WORK INSTRUCTION: Go through the records underneath and write each one out again exactly.
Start of Block
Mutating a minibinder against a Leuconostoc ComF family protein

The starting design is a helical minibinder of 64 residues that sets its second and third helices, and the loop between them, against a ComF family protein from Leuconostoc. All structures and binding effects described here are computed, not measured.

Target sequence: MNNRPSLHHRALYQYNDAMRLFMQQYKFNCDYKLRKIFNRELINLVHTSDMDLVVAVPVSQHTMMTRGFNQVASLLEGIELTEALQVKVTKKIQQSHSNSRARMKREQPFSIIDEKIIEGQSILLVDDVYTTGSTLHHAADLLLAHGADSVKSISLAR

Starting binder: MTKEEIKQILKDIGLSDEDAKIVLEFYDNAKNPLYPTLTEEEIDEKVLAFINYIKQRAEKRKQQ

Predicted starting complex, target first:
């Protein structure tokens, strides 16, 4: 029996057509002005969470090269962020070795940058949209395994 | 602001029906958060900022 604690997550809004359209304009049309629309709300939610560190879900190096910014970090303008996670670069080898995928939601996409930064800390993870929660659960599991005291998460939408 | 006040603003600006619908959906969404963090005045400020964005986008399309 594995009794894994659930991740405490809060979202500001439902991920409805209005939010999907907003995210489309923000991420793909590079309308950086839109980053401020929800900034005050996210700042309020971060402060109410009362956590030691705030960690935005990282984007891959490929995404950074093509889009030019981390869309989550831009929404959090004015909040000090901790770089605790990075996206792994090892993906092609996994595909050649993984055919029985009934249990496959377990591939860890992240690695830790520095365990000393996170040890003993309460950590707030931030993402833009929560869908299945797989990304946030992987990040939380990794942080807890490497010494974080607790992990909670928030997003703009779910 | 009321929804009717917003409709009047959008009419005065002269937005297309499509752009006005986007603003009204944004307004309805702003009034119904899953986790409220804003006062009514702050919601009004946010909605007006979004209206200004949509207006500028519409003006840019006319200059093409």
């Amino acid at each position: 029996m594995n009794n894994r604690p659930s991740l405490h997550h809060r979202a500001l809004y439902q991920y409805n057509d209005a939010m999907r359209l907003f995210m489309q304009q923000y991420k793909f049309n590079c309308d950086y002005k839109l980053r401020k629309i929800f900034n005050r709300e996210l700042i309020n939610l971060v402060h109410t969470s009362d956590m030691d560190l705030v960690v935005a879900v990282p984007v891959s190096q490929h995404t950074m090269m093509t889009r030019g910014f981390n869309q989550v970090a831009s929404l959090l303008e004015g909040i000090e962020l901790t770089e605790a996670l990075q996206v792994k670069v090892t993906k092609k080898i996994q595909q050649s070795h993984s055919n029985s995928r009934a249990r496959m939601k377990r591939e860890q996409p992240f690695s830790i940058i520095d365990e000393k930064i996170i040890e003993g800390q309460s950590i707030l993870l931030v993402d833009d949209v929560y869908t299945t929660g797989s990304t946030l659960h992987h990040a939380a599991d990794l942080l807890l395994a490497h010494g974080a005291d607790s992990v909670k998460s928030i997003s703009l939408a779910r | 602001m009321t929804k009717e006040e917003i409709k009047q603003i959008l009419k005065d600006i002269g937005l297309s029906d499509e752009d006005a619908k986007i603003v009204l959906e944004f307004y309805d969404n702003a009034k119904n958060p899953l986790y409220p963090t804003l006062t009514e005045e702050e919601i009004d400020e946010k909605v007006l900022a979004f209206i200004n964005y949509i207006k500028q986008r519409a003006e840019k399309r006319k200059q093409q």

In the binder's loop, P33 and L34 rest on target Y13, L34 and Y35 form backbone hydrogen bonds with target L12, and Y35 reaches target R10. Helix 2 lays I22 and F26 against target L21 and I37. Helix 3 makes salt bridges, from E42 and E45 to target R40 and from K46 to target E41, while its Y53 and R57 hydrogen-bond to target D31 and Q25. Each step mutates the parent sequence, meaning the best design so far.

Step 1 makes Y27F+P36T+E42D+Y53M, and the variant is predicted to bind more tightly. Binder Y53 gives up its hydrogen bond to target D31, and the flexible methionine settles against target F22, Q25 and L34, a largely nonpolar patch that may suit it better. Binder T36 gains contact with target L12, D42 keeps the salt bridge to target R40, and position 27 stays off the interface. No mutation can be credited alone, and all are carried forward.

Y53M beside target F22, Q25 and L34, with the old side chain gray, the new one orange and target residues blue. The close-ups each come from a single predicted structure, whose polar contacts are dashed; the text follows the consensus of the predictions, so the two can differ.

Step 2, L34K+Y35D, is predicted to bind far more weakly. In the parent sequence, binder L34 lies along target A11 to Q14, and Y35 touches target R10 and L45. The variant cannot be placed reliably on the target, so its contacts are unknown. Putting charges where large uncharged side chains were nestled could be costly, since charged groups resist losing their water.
End of Block
ANSWER TO THIS PROBLEM:
Mutating a minibinder against a Leuconostoc ComF family protein

The starting design is a helical minibinder of 64 residues that sets its second and third helices, and the loop between them, against a ComF family protein from Leuconostoc. All structures and binding effects described here are computed, not measured.

Target sequence: MNNRPSLHHRALYQYNDAMRLFMQQYKFNCDYKLRKIFNRELINLVHTSDMDLVVAVPVSQHTMMTRGFNQVASLLEGIELTEALQVKVTKKIQQSHSNSRARMKREQPFSIIDEKIIEGQSILLVDDVYTTGSTLHHAADLLLAHGADSVKSISLAR

Starting binder: MTKEEIKQILKDIGLSDEDAKIVLEFYDNAKNPLYPTLTEEEIDEKVLAFINYIKQRAEKRKQQ

Predicted starting complex, target first:
């Protein structure tokens, strides 16, 4: 029996057509002005969470090269962020070795940058949209395994 | 602001029906958060900022 604690997550809004359209304009049309629309709300939610560190879900190096910014970090303008996670670069080898995928939601996409930064800390993870929660659960599991005291998460939408 | 006040603003600006619908959906969404963090005045400020964005986008399309 594995009794894994659930991740405490809060979202500001439902991920409805209005939010999907907003995210489309923000991420793909590079309308950086839109980053401020929800900034005050996210700042309020971060402060109410009362956590030691705030960690935005990282984007891959490929995404950074093509889009030019981390869309989550831009929404959090004015909040000090901790770089605790990075996206792994090892993906092609996994595909050649993984055919029985009934249990496959377990591939860890992240690695830790520095365990000393996170040890003993309460950590707030931030993402833009929560869908299945797989990304946030992987990040939380990794942080807890490497010494974080607790992990909670928030997003703009779910 | 009321929804009717917003409709009047959008009419005065002269937005297309499509752009006005986007603003009204944004307004309805702003009034119904899953986790409220804003006062009514702050919601009004946010909605007006979004209206200004949509207006500028519409003006840019006319200059093409």
């Amino acid at each position: 029996m594995n009794n894994r604690p659930s991740l405490h997550h809060r979202a500001l809004y439902q991920y409805n057509d209005a939010m999907r359209l907003f995210m489309q304009q923000y991420k793909f049309n590079c309308d950086y002005k839109l980053r401020k629309i929800f900034n005050r709300e996210l700042i309020n939610l971060v402060h109410t969470s009362d956590m030691d560190l705030v960690v935005a879900v990282p984007v891959s190096q490929h995404t950074m090269m093509t889009r030019g910014f981390n869309q989550v970090a831009s929404l959090l303008e004015g909040i000090e962020l901790t770089e605790a996670l990075q996206v792994k670069v090892t993906k092609k080898i996994q595909q050649s070795h993984s055919n029985s995928r009934a249990r496959m939601k377990r591939e860890q996409p992240f690695s830790i940058i520095d365990e000393k930064i996170i040890e003993g800390q309460s950590i707030l993870l931030v993402d833009d949209v929560y869908t299945t929660g797989s990304t946030l659960h992987h990040a939380a599991d990794l942080l807890l395994a490497h010494g974080a005291d607790s992990v909670k998460s928030i997003s703009l939408a779910r | 602001m009321t929804k009717e006040e917003i409709k009047q603003i959008l009419k005065d600006i002269g937005l297309s029906d499509e752009d006005a619908k986007i603003v009204l959906e944004f307004y309805d969404n702003a009034k119904n958060p899953l986790y409220p963090t804003l006062t009514e005045e702050e919601i009004d400020e946010k909605v007006l900022a979004f209206i200004n964005y949509i207006k500028q986008r519409a003006e840019k399309r006319k200059q093409q």

In the binder's loop, P33 and L34 rest on target Y13, L34 and Y35 form backbone hydrogen bonds with target L12, and Y35 reaches target R10. Helix 2 lays I22 and F26 against target L21 and I37. Helix 3 makes salt bridges, from E42 and E45 to target R40 and from K46 to target E41, while its Y53 and R57 hydrogen-bond to target D31 and Q25. Each step mutates the parent sequence, meaning the best design so far.

Step 1 makes Y27F+P36T+E42D+Y53M, and the variant is predicted to bind more tightly. Binder Y53 gives up its hydrogen bond to target D31, and the flexible methionine settles against target F22, Q25 and L34, a largely nonpolar patch that may suit it better. Binder T36 gains contact with target L12, D42 keeps the salt bridge to target R40, and position 27 stays off the interface. No mutation can be credited alone, and all are carried forward.

Y53M beside target F22, Q25 and L34, with the old side chain gray, the new one orange and target residues blue. The close-ups each come from a single predicted structure, whose polar contacts are dashed; the text follows the consensus of the predictions, so the two can differ.

Step 2, L34K+Y35D, is predicted to bind far more weakly. In the parent sequence, binder L34 lies along target A11 to Q14, and Y35 touches target R10 and L45. The variant cannot be placed reliably on the target, so its contacts are unknown. Putting charges where large uncharged side chains were nestled could be costly, since charged groups resist losing their water.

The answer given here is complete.